Dabnitz came in. The young staff-officer was handsome, soldierly, black-eyed. His manner was one of enfolding cheerfulness. He had proved fair and kindly, temperate in his tastes and delicate in his appreciations of humor and natural effects. He could express himself fluently in Russian, German, English and French, but was a caste-man to the core, a militarist and autocrat. As such he proved rather appalling to Peter Mowbray on this day.

“Is General Kohlvihr out with the fronts?” Boylan asked.

“He's in the field, but not at the front. We got the point yesterday, you see. I'd rather be in the van every day than left to these matters of clean-up—”
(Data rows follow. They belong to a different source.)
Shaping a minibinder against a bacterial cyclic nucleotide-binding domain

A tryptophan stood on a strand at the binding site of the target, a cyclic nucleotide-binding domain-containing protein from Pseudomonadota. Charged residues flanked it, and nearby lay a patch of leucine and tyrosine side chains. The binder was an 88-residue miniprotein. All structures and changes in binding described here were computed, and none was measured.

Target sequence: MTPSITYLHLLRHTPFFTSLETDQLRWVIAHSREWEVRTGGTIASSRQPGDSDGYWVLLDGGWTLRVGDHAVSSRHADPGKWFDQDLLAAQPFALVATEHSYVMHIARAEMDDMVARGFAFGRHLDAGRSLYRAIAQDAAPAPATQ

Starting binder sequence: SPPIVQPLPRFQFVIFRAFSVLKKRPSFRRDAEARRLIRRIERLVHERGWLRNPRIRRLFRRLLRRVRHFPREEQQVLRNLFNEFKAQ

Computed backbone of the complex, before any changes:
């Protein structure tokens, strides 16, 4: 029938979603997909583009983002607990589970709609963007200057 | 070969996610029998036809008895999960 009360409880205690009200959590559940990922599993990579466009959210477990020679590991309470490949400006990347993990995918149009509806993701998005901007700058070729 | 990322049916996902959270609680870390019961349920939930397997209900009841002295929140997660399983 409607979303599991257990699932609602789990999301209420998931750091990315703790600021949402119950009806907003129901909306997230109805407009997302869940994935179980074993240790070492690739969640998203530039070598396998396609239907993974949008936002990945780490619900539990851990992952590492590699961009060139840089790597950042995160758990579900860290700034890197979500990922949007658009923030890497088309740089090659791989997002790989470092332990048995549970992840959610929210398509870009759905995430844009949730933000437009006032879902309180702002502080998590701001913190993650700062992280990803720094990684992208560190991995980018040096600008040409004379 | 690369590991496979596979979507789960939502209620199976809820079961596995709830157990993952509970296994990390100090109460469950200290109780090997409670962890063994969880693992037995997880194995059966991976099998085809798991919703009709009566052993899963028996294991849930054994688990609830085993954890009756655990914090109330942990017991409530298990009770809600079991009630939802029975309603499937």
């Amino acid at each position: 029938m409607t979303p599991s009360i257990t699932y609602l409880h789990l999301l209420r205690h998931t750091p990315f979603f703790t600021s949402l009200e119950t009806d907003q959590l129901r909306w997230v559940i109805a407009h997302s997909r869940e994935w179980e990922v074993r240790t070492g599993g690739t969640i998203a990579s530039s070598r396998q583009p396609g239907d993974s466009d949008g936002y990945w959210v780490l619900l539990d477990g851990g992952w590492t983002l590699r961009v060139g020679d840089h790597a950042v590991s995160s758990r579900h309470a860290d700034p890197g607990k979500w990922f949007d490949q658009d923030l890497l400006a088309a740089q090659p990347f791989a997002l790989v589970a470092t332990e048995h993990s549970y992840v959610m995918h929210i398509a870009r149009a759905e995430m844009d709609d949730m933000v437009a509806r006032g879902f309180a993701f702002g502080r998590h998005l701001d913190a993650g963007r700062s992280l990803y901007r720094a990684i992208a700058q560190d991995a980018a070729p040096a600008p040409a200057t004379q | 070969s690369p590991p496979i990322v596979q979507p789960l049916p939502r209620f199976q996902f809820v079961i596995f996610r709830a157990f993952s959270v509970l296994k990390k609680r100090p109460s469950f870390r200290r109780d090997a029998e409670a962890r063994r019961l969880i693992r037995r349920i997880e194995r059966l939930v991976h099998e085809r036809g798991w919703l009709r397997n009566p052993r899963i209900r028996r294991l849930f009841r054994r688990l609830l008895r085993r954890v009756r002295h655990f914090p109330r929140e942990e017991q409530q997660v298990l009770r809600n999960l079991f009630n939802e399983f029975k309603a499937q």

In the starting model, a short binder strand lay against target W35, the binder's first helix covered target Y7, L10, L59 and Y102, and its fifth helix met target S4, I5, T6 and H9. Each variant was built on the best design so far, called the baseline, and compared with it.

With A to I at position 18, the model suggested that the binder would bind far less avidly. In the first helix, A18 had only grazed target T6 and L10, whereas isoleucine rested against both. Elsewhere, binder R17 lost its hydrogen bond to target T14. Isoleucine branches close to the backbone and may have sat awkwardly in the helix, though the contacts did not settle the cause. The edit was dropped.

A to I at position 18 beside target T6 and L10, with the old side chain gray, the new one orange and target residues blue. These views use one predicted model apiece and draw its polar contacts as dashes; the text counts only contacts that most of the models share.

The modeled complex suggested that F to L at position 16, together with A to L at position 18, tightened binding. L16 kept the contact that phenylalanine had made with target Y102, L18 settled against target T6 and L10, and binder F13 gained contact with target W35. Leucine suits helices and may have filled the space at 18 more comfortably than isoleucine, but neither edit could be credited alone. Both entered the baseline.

Peter looked up at him. “Is there much of this to do?”

“I'm afraid so. They work among the hospitals. You don't catch many of them in the ranks—”

“Perhaps they would rather tend the wounded than to make the wounds.”

Dabnitz smiled cheerfully. “They're afraid of their hides. When a man does a lot of talking, he is generally shy on action—”

Peter saw the ease of the acceptance of this view on the part of the others; saw how clearly it was the view of the military man.

“And yet it was a clean-cut death of that talker and his two companions you just executed—”

“An exception now and then,” Dabnitz granted.

“How do you catch them?”

“We have a system at work for that purpose—everywhere, especially in the hospitals. There isn't much temporizing when we get them.”

Peter Mowbray's skull prickled with heat and his face was cold with sweat.

“What do they preach?” he managed to ask.

“Sometimes for men to rise and go home; sometimes for them to cease to kill, and sometimes to shoot down the officers. It isn't all that a man has to do now to lead his men forward,” Dabnitz observed. “He must do that, of course, but all the danger isn't in front. It doesn't follow that a man has turned his back upon the enemy nowadays—if he happens to be found with a wound in the back.”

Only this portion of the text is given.